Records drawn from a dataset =
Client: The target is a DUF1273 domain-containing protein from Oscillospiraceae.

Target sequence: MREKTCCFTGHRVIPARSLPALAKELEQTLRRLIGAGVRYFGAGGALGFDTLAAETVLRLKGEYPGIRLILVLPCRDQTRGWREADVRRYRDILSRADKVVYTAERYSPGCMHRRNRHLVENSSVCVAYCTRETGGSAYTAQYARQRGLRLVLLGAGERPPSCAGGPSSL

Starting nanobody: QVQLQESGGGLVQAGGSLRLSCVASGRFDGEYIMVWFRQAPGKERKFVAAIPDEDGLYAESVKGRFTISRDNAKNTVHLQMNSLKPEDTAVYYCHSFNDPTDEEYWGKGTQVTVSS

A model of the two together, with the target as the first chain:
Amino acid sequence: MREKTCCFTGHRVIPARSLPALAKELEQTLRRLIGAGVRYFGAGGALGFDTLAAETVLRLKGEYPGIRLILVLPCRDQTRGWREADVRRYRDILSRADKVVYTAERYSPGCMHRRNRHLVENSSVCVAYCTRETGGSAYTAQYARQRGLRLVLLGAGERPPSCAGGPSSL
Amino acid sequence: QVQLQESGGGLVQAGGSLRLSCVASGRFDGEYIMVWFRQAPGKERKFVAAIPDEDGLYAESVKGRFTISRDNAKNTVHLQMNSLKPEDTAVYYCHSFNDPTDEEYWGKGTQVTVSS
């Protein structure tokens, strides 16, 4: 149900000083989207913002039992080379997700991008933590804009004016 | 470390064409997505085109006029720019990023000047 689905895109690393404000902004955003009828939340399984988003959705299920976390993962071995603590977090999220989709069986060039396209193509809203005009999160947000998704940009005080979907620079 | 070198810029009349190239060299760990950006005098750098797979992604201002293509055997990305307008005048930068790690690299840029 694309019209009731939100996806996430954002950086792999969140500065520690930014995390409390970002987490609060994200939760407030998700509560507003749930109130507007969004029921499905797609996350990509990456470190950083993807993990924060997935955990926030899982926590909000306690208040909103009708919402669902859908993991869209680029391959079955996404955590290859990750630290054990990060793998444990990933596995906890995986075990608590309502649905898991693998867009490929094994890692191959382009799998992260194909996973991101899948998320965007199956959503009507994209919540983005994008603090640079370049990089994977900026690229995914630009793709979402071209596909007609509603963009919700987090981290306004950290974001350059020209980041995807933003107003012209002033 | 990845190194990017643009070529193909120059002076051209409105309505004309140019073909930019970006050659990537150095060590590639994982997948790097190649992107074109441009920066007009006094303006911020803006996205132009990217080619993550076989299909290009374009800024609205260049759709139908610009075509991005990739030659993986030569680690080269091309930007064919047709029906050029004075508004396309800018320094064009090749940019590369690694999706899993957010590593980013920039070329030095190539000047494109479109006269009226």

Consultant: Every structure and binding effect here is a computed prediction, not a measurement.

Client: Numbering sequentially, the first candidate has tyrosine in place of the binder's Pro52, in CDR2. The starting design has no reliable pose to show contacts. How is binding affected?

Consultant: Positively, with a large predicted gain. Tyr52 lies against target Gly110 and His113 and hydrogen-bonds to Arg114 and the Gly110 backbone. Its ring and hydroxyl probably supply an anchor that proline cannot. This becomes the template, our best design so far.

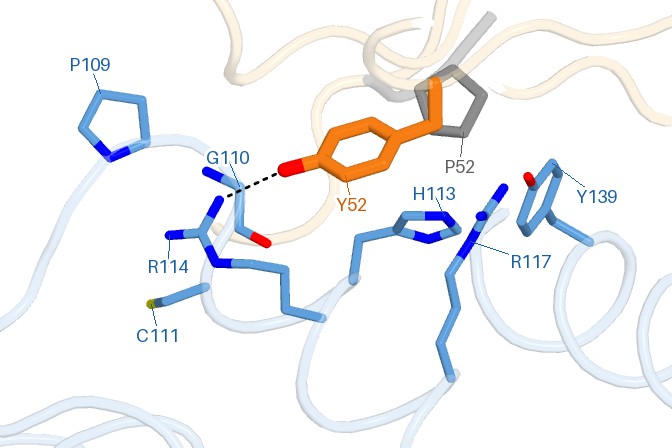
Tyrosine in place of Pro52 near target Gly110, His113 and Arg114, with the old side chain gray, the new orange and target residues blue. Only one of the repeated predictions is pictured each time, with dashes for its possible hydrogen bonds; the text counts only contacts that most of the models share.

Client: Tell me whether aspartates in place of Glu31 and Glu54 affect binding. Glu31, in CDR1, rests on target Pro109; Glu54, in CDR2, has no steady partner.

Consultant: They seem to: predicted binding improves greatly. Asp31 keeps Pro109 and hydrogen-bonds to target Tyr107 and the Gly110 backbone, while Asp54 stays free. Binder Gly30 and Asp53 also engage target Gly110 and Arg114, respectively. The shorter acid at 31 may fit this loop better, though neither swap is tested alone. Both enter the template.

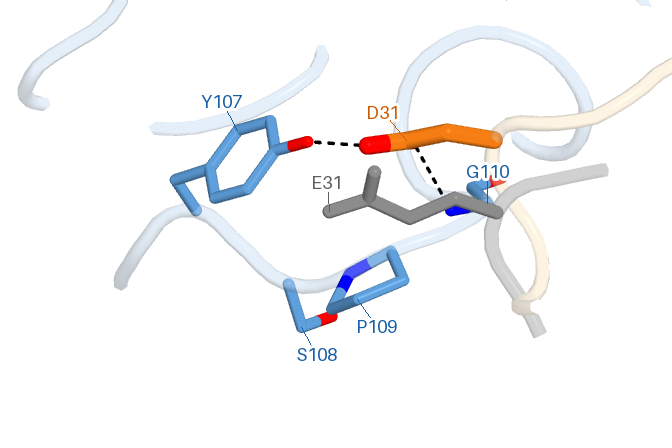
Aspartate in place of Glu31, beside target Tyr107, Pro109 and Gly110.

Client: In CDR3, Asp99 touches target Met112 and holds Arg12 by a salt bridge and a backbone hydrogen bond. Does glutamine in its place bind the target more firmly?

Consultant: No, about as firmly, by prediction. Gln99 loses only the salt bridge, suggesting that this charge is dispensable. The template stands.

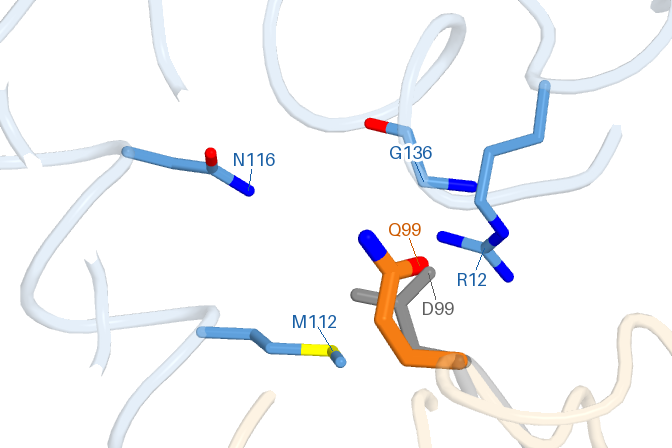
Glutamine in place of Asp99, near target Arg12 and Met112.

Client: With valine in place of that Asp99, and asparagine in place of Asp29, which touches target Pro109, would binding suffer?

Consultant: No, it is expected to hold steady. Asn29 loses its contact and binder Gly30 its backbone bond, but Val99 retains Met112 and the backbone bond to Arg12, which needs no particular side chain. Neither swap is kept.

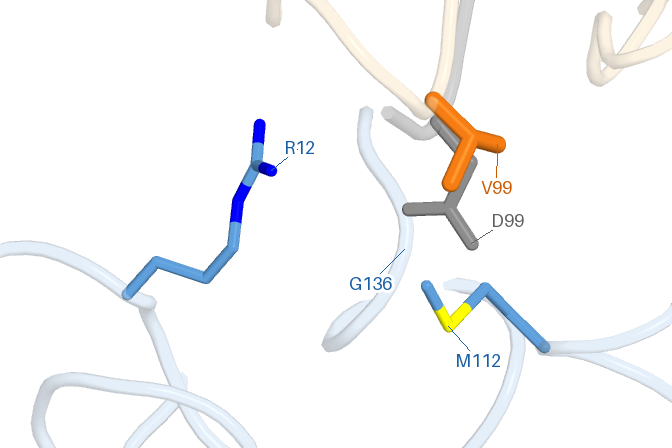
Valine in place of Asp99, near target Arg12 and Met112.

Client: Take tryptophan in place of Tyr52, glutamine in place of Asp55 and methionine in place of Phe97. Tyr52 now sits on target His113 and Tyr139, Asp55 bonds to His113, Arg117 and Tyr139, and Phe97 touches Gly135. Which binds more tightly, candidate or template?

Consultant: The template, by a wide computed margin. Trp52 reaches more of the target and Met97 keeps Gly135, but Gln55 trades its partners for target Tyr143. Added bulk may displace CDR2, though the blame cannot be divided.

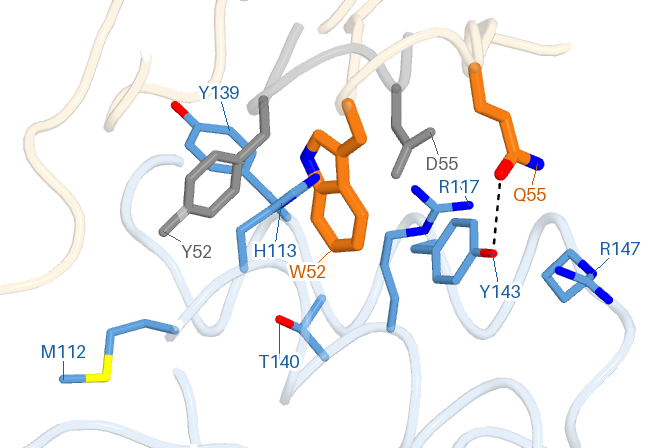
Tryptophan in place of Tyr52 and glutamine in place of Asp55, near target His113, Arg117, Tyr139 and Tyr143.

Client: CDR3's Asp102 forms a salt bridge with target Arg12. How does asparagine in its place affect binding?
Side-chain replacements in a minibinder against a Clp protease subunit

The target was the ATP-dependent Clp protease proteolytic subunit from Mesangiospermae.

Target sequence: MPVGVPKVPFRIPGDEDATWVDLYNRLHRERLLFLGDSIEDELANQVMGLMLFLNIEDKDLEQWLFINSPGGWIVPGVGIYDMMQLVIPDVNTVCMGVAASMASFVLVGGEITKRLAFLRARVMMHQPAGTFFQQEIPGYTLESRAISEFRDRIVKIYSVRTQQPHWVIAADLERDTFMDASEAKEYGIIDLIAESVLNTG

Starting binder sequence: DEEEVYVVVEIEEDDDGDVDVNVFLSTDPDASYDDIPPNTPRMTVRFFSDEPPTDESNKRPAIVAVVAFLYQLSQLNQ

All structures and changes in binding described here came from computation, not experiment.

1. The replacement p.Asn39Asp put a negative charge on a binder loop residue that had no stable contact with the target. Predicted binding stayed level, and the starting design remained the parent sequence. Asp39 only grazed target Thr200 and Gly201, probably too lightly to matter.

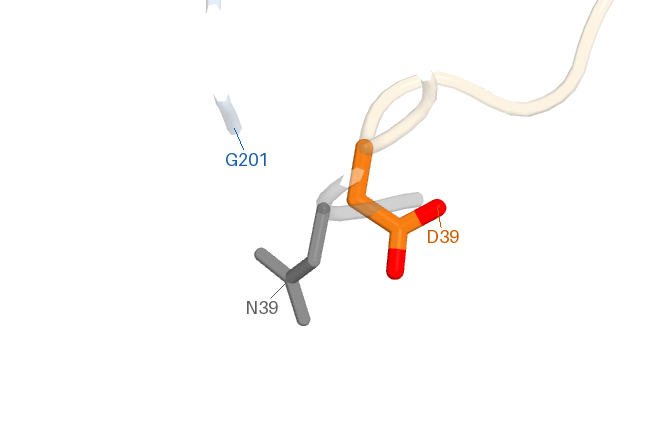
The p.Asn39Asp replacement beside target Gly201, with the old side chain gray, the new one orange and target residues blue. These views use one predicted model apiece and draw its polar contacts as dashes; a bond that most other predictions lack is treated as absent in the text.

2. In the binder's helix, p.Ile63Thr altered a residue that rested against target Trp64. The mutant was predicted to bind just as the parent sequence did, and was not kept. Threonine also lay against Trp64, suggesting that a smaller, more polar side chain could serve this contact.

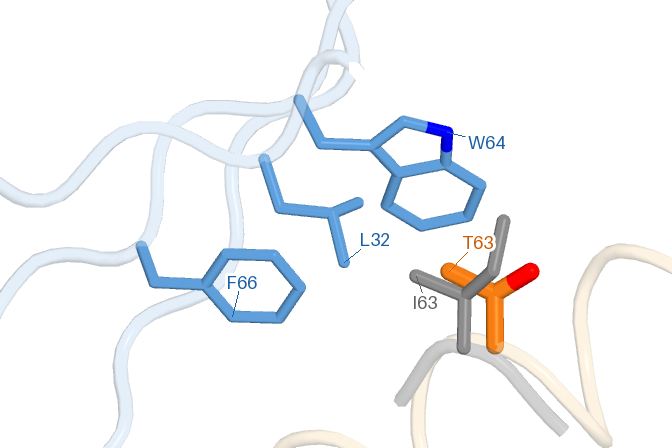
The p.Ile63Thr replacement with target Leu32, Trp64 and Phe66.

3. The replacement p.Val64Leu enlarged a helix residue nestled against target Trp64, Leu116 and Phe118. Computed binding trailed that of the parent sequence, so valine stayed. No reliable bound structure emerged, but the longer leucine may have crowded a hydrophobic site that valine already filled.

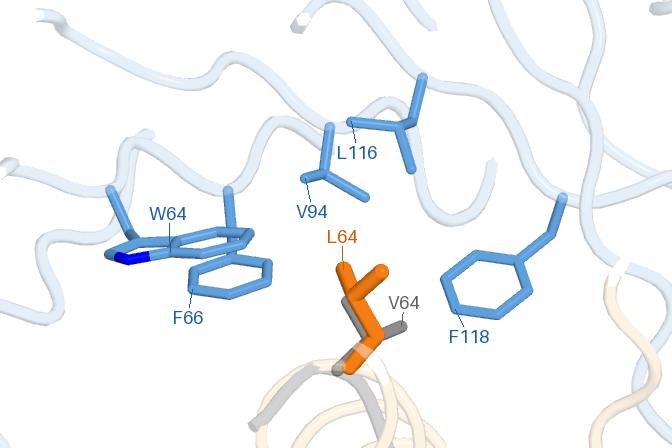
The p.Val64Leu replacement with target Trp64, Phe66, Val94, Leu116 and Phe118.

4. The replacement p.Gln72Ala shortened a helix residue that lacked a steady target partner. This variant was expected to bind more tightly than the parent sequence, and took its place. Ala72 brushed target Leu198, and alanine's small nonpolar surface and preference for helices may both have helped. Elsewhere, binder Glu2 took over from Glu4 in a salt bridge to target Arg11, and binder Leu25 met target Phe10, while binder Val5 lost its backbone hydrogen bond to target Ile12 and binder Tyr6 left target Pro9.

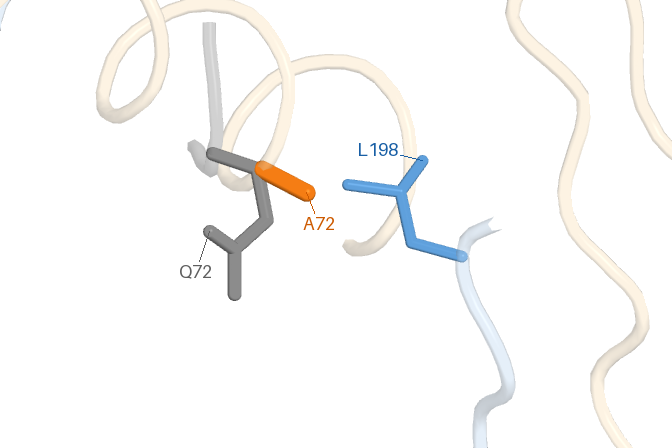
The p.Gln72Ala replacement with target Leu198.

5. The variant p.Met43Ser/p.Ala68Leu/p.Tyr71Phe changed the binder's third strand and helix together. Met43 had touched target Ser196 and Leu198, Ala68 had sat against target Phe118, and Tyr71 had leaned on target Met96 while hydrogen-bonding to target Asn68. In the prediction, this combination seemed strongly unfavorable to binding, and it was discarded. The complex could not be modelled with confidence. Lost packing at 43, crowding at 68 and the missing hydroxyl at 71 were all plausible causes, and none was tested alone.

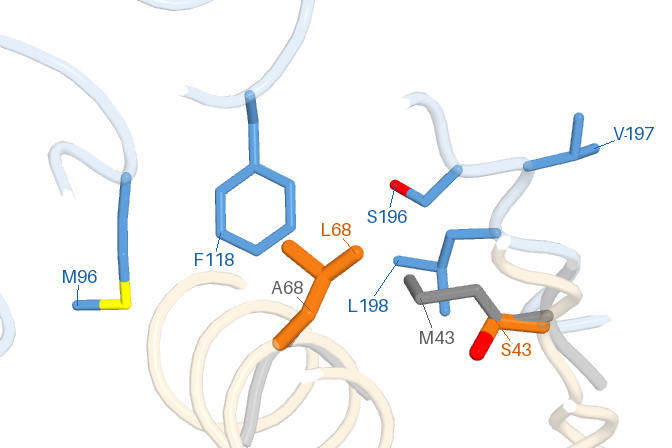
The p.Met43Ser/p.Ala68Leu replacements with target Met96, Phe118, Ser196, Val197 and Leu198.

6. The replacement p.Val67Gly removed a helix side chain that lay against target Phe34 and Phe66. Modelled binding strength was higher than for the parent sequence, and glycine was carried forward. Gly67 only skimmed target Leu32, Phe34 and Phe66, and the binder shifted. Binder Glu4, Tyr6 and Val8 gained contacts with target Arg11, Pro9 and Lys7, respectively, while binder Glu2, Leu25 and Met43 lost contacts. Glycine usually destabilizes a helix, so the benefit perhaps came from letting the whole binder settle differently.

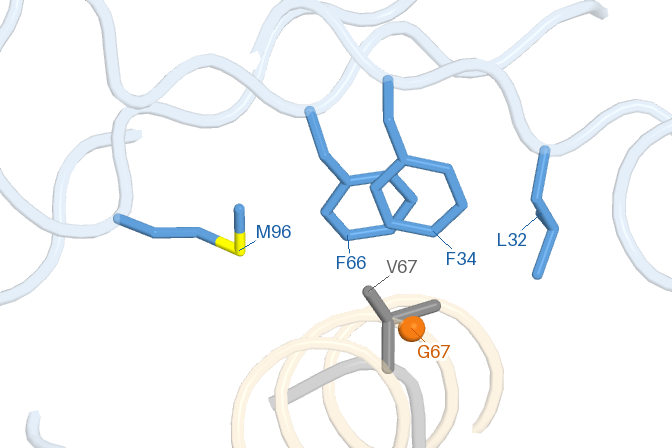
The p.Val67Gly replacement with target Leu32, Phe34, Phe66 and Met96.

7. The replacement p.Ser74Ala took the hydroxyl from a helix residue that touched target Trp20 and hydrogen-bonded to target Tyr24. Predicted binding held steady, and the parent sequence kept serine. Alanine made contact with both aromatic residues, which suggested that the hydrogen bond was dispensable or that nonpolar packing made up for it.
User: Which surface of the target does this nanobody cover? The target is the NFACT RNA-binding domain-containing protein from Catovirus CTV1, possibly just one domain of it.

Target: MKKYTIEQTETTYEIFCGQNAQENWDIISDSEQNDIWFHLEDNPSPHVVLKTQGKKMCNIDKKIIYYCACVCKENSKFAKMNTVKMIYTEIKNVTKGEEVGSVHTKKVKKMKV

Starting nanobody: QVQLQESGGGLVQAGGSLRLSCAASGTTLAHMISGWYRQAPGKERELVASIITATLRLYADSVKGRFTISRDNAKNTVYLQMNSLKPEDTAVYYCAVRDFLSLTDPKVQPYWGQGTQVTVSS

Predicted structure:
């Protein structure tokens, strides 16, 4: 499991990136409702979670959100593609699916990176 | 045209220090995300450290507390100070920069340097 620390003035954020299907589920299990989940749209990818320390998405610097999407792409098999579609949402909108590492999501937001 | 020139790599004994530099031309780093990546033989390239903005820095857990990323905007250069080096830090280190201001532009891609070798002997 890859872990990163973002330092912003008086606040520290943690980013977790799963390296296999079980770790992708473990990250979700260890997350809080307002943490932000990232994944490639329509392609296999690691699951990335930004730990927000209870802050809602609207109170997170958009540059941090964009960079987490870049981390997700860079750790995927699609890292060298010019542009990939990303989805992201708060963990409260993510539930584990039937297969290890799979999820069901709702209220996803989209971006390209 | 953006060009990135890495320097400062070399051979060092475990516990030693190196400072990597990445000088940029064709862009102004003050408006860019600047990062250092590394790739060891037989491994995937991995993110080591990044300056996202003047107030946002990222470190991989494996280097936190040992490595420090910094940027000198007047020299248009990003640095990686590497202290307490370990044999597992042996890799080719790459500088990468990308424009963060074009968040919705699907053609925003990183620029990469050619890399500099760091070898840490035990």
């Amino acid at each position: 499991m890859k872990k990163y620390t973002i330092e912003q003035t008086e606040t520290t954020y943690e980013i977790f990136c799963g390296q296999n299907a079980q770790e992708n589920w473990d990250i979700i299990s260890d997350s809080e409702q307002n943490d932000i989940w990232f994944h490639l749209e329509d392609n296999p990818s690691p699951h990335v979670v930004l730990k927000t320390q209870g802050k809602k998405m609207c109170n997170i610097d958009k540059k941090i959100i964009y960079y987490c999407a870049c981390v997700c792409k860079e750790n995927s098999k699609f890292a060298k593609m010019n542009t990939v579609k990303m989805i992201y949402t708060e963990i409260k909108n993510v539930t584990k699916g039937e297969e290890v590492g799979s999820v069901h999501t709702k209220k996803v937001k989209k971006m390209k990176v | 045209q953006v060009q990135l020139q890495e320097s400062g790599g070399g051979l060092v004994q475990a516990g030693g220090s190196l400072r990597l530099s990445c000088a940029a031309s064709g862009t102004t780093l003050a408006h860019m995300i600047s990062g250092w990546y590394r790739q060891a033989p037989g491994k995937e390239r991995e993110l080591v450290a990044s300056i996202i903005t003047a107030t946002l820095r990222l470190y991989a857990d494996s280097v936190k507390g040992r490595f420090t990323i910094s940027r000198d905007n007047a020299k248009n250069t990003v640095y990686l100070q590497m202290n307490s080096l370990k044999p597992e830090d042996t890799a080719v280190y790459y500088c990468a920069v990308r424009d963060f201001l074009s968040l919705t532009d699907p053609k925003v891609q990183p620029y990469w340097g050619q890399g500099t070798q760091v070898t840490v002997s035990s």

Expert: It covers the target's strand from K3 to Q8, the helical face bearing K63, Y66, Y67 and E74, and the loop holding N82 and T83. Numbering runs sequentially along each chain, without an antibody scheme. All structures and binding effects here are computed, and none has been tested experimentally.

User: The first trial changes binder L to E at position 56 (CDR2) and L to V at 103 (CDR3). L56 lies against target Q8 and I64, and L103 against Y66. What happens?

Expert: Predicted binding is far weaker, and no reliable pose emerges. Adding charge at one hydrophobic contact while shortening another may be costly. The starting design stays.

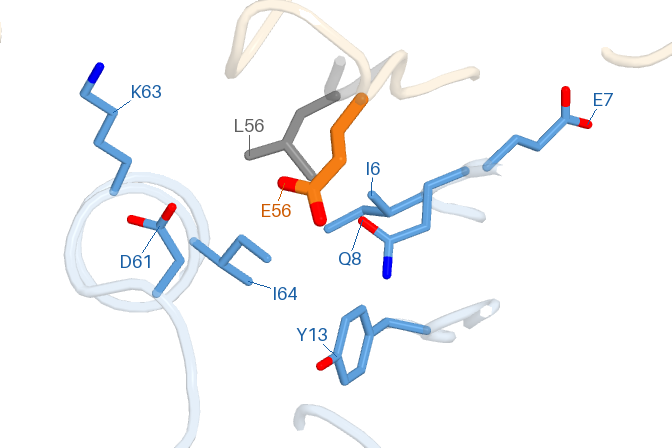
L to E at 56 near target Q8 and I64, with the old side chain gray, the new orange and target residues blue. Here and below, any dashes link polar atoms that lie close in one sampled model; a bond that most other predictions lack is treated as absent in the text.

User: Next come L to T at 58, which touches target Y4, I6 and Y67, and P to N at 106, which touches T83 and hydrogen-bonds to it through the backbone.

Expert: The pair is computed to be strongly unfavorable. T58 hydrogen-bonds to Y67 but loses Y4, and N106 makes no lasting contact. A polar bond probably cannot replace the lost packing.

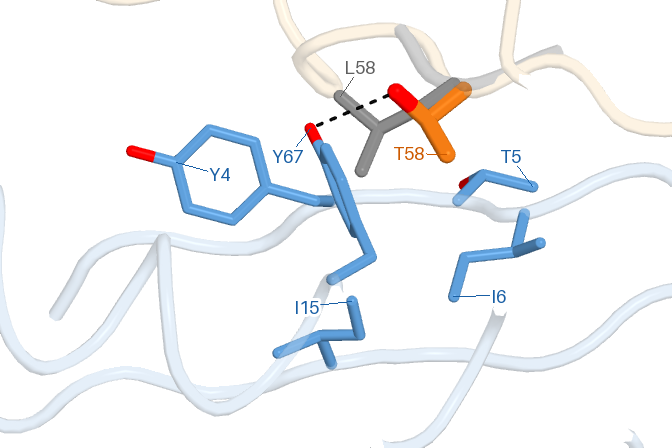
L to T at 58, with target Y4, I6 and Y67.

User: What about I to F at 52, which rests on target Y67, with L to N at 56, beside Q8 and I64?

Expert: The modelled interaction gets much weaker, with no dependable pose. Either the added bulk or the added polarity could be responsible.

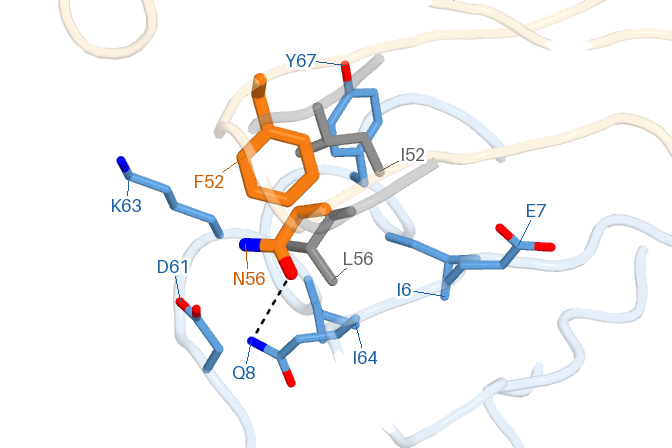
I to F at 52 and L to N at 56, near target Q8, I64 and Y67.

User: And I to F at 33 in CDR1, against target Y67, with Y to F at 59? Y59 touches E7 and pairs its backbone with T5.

Work required =
Find every line of the data that holds the string "subunit", then say how many there are and nothing else.

Written solution =
2